On February 4, 2013, Verint Systems Inc. ("Verint") completed its acquisition of Comverse Technology, Inc. ("CTI") in a merger transaction whereby CTI was merged with and into a wholly-owned subsidiary of Verint (the "Merger"). CTI shares ceased trading this same day.
The Merger was consummated pursuant to an Agreement and Plan of Merger (the "Merger Agreement") dated August 12, 2012. Under the Merger Agreement, CTI shareholders will receive 0.1298 shares of Verint common stock for each share of CTI common stock held by them.
CTI shareholders who hold their shares in "street name" through a bank or broker should automatically receive Verint shares in exchange for their CTI shares and should contact their bank or broker with any questions. CTI shareholders who are registered holders will receive instructions from American Stock Transfer & Trust Company, the exchange agent for the transaction, on how to exchange their CTI shares for Verint shares. Registered holders may also contact AST toll free at (877) 248-6417 or (718) 921-8317 with any questions.
On October 31, 2012, Comverse Technology, Inc. ("CMVT") distributed 100 percent of the common shares in its wholly owned subsidiary, Comverse Inc. ("CNSI"), to its October 22, 2012 date of record shareholders, on a pro-rata basis (the "Distribution"). CMVT shareholders received 1 CNSI share for every 10 CMVT shares owned. Fractional shares of CNSI common stock that CMVT shareholders would otherwise have received were aggregated and sold in the open market by the distribution agent at prevailing market prices. The net cash proceeds were distributed ratably to those holders of record of CMVT common shares who would otherwise have received fractional shares of CNSI common stock.

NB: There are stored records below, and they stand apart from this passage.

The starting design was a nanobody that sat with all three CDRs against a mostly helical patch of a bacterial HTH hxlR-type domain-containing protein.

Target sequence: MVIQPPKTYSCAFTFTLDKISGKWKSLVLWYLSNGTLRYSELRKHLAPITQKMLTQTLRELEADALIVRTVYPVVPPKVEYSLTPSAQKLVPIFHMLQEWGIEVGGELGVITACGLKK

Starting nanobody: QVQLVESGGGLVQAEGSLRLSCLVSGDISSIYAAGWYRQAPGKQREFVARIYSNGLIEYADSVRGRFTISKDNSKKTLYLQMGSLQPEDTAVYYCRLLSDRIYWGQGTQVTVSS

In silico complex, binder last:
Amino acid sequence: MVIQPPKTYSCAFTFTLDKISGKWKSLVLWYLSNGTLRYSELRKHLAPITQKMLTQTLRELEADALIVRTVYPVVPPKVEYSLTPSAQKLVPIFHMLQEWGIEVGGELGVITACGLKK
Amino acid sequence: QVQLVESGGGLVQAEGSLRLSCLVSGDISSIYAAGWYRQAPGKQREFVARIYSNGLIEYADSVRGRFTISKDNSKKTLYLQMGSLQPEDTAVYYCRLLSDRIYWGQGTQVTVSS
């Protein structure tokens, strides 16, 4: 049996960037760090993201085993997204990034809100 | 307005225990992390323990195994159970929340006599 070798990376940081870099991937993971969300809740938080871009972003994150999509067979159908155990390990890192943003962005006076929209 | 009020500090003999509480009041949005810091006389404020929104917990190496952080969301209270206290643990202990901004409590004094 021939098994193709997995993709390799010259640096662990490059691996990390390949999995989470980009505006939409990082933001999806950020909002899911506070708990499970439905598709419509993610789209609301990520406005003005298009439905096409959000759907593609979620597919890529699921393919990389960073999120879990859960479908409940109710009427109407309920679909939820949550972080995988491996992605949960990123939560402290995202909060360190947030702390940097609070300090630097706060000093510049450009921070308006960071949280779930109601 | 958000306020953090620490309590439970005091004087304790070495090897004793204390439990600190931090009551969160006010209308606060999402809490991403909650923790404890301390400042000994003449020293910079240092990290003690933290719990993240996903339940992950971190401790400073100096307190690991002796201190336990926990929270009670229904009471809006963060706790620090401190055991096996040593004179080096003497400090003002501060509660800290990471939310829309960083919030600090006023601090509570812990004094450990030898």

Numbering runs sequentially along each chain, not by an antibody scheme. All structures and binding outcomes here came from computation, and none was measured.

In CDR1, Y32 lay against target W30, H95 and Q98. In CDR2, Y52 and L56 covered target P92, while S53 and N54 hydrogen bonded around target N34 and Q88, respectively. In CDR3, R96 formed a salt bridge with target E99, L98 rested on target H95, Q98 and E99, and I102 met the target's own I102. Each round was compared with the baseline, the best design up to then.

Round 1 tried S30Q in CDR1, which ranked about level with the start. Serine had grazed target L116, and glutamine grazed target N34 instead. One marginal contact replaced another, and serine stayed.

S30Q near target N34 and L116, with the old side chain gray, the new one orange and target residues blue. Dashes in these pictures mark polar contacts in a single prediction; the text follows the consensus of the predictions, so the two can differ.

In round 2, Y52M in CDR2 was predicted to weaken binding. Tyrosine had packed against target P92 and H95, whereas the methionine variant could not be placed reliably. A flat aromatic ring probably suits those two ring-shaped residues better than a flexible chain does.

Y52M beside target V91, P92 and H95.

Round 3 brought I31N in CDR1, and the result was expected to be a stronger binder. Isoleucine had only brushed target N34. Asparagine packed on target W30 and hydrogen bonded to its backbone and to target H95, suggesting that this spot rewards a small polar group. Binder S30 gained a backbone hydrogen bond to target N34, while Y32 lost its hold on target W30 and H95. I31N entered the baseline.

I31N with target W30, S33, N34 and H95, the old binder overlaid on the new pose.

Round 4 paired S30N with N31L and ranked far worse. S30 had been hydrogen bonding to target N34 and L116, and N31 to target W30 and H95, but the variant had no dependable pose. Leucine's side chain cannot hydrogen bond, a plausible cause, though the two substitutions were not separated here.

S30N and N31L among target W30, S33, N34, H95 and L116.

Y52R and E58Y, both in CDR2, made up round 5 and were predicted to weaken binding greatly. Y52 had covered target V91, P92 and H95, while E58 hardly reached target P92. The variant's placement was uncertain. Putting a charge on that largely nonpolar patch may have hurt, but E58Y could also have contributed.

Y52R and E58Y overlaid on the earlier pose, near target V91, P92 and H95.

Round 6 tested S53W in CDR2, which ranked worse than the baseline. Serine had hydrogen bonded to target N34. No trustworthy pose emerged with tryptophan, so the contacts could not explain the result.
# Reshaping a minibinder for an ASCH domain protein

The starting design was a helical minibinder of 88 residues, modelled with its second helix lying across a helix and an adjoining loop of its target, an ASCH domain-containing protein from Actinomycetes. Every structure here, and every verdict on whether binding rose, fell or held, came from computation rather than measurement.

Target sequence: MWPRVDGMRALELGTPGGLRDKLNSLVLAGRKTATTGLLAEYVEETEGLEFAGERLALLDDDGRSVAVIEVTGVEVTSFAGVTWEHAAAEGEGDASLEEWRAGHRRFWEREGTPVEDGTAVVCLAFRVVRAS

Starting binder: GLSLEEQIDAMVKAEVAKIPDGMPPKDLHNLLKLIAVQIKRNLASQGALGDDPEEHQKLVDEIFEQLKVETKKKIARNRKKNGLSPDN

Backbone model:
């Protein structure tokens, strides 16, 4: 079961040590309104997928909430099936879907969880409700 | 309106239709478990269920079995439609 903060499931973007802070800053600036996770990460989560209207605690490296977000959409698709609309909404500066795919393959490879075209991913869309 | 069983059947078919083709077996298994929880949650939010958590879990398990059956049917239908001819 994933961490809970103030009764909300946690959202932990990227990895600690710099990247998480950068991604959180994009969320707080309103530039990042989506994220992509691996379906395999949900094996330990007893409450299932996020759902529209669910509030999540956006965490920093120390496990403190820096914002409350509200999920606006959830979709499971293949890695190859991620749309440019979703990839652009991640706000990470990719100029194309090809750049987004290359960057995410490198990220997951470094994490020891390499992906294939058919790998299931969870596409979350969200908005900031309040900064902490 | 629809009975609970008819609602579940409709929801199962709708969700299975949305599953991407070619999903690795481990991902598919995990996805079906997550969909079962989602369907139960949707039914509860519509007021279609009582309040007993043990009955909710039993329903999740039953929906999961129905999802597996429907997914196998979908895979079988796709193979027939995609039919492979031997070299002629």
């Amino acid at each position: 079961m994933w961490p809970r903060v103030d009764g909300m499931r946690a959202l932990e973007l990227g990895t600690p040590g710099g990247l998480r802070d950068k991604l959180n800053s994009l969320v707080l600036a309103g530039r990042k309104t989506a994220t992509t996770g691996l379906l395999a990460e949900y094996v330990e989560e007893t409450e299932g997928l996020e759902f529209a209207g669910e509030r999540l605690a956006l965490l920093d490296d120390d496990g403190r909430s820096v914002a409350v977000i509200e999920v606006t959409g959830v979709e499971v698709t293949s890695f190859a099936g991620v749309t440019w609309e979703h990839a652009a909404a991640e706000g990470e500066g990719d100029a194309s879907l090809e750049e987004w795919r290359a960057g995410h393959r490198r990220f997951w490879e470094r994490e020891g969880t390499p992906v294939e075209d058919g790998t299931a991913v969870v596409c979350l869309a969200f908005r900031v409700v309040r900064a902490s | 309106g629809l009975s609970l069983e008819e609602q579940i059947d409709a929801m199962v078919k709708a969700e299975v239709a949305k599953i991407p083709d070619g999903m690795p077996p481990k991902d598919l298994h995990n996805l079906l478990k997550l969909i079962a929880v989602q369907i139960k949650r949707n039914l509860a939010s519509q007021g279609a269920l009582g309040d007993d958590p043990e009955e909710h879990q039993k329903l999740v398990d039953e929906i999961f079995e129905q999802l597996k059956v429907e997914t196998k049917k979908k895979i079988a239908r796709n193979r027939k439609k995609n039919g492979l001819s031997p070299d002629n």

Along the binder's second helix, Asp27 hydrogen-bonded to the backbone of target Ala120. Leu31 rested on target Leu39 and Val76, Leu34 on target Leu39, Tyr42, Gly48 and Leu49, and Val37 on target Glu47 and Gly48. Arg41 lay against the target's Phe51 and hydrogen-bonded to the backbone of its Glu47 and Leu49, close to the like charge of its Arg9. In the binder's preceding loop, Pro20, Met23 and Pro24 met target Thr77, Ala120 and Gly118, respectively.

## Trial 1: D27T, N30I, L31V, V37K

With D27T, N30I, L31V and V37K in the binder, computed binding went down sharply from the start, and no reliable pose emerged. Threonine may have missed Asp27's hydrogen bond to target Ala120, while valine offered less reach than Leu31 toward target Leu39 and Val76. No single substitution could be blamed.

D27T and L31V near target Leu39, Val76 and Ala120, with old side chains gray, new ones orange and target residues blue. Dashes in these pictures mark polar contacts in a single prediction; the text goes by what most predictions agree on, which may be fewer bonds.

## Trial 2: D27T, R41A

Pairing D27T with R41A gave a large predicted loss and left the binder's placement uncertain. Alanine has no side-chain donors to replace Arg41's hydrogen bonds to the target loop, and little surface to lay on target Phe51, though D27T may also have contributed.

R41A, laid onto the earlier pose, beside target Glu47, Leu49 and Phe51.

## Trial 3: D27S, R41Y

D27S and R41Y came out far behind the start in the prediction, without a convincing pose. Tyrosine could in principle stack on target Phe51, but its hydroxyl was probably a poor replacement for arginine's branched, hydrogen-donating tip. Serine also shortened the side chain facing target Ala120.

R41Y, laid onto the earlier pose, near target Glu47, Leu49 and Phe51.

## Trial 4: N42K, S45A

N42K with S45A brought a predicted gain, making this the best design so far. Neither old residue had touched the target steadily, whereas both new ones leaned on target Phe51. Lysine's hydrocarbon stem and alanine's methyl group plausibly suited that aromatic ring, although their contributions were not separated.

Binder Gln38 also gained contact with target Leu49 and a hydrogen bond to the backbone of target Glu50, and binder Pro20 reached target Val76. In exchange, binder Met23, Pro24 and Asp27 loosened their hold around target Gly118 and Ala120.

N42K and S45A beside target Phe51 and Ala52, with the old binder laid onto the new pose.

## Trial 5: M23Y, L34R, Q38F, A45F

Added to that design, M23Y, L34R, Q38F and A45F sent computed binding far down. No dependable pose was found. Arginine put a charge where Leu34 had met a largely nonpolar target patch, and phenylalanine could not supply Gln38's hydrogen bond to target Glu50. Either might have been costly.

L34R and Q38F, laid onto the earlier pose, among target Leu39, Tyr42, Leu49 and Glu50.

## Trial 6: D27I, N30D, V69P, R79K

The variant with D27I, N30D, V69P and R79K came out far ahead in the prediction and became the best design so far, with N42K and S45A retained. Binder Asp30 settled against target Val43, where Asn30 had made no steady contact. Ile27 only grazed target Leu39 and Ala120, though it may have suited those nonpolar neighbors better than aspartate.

For the tax year-ending January 31, 2013, CMVT anticipates that it will have no accumulated or current year earnings and profits for U.S. federal income tax purposes. Accordingly, it is anticipated that no portion of the Distribution will be taxable as a dividend, as defined in Section 316 of the Internal Revenue Code, for U.S. federal income tax purposes. Assuming no portion of the Distribution is taxable as a dividend, pursuant to Section 301© of the Internal Revenue Code, a shareholder's basis in each CMVT share owned subsequent to the Distribution should be equal to: (1) the basis of such share immediately before the Distribution, less (2) the quotient of the: the fair market value of the CNSI shares received ($29.38) divided by 10. Assuming no portion of the Distribution is taxable as a dividend, pursuant to Section 301© of the Internal Revenue Code, any amount distributed with respect to each CMVT share that exceeds a shareholder's basis in such share prior to the Distribution will result in a capital gain to the shareholder for U.S. federal income tax purposes.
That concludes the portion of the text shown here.